(DATA TO USE)

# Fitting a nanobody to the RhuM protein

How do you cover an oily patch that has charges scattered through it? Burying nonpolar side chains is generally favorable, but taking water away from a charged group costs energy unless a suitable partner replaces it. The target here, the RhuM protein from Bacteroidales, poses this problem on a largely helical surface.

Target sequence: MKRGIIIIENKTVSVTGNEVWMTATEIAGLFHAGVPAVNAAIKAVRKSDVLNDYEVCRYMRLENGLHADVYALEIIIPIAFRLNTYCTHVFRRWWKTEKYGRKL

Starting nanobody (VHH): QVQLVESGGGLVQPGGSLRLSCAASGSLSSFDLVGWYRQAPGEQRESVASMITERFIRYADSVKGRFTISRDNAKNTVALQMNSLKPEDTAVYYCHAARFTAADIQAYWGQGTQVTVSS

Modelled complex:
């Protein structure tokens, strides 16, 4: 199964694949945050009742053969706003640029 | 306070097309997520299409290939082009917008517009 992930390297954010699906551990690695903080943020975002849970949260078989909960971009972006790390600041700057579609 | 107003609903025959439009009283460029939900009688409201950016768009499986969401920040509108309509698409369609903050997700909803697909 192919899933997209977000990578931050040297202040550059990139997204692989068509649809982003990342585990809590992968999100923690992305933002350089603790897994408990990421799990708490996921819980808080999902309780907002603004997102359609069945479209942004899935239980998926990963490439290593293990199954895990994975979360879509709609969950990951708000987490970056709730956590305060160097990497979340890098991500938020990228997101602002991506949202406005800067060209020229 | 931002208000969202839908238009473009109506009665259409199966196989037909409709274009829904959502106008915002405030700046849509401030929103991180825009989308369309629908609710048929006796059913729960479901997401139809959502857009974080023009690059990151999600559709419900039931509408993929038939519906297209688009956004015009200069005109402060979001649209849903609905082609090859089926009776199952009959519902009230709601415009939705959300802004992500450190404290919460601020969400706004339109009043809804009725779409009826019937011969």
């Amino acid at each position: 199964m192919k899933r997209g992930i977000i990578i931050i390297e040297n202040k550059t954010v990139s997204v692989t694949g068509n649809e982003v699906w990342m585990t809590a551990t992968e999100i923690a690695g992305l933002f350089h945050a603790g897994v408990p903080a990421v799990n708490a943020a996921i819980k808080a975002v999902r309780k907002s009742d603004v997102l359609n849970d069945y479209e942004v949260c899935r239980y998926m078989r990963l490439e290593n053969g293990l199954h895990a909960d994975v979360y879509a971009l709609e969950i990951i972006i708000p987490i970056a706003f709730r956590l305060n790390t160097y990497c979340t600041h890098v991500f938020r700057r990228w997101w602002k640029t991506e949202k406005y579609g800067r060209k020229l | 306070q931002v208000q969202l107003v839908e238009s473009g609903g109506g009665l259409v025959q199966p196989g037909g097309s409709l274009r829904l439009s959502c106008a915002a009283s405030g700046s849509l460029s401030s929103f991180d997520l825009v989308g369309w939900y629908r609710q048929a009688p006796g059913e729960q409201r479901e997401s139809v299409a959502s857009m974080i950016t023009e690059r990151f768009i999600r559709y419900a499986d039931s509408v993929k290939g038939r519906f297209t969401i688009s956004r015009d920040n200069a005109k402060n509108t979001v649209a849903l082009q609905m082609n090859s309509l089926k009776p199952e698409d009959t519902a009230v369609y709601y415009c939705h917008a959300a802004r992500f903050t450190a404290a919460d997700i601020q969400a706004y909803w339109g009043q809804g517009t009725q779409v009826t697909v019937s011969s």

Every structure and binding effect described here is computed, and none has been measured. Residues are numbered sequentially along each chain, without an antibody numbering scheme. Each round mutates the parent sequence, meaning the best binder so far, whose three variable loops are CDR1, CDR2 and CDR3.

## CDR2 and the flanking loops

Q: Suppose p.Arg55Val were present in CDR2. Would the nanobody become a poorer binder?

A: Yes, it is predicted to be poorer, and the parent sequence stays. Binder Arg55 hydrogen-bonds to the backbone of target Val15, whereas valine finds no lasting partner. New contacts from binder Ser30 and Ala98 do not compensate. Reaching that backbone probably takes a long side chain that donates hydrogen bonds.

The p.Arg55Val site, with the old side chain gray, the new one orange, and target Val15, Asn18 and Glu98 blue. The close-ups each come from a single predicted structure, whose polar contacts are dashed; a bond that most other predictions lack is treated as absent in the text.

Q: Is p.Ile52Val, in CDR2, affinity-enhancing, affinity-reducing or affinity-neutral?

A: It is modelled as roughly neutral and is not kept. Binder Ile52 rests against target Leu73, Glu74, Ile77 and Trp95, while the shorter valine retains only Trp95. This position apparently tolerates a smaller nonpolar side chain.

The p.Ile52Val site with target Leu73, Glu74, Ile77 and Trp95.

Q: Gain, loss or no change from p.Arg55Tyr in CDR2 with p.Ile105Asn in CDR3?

(End DATA TO USE)
(DATA TO USE)

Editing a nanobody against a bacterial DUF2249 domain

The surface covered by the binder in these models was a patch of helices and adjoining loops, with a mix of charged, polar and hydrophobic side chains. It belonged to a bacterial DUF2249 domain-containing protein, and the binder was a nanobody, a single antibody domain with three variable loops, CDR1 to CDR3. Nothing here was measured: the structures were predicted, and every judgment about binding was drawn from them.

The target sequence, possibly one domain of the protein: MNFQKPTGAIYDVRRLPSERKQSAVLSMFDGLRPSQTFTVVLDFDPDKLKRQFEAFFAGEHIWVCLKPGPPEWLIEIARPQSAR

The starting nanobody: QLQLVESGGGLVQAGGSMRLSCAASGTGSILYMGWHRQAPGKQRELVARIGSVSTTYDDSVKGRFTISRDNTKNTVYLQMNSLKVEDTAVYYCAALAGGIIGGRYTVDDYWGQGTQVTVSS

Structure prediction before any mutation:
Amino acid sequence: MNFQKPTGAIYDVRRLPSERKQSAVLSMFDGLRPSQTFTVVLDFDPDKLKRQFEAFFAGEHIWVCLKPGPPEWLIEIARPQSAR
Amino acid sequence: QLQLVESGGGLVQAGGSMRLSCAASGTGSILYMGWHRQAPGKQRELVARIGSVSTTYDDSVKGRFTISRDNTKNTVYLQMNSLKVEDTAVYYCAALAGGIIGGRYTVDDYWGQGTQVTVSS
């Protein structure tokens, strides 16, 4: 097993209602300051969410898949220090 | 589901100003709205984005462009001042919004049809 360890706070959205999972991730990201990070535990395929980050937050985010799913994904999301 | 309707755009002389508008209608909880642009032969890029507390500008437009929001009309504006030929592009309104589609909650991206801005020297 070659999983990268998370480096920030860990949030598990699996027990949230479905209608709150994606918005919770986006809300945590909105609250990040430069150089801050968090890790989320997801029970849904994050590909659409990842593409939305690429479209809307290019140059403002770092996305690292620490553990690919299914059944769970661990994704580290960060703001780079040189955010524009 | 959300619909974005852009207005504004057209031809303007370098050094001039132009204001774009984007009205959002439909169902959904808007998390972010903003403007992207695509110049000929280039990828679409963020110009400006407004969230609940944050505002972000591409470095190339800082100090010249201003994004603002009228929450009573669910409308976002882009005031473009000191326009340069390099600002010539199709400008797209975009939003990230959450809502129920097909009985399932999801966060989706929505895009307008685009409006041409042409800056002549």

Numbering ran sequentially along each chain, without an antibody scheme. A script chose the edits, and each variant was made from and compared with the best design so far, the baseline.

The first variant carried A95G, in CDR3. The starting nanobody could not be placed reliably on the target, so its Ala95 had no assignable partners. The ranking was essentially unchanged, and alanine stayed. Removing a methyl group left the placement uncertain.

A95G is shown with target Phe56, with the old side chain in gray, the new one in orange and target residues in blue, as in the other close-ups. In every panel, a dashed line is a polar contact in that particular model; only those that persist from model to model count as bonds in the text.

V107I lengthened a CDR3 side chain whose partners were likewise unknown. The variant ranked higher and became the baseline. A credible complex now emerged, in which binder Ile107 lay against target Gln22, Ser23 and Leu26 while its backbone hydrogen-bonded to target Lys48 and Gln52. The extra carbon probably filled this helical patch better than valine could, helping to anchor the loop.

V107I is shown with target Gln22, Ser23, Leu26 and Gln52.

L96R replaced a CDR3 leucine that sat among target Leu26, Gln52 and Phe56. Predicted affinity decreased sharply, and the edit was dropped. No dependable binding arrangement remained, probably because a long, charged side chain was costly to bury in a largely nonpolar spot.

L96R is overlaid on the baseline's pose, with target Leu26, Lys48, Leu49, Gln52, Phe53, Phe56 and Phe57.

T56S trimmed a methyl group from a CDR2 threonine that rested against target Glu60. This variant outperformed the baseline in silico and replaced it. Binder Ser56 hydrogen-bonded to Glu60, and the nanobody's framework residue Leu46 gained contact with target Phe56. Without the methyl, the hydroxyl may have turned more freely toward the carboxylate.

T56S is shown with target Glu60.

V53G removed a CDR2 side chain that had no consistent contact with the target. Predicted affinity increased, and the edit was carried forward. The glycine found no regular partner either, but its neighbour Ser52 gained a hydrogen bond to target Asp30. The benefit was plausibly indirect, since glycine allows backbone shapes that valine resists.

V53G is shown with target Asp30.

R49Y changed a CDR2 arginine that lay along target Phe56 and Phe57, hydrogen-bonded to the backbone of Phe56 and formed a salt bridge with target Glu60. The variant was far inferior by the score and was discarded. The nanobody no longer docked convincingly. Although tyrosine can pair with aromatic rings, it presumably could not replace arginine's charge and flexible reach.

(End DATA TO USE)

WORK TO BE COMPLETED.
Within the data above, the span starting at the line containing "V107I lengthened a" and ending at the line containing "V107I is shown" is to be retyped exactly, with no other lines.

YOUR RESPONSE.
V107I lengthened a CDR3 side chain whose partners were likewise unknown. The variant ranked higher and became the baseline. A credible complex now emerged, in which binder Ile107 lay against target Gln22, Ser23 and Leu26 while its backbone hydrogen-bonded to target Lys48 and Gln52. The extra carbon probably filled this helical patch better than valine could, helping to anchor the loop.

V107I is shown with target Gln22, Ser23, Leu26 and Gln52.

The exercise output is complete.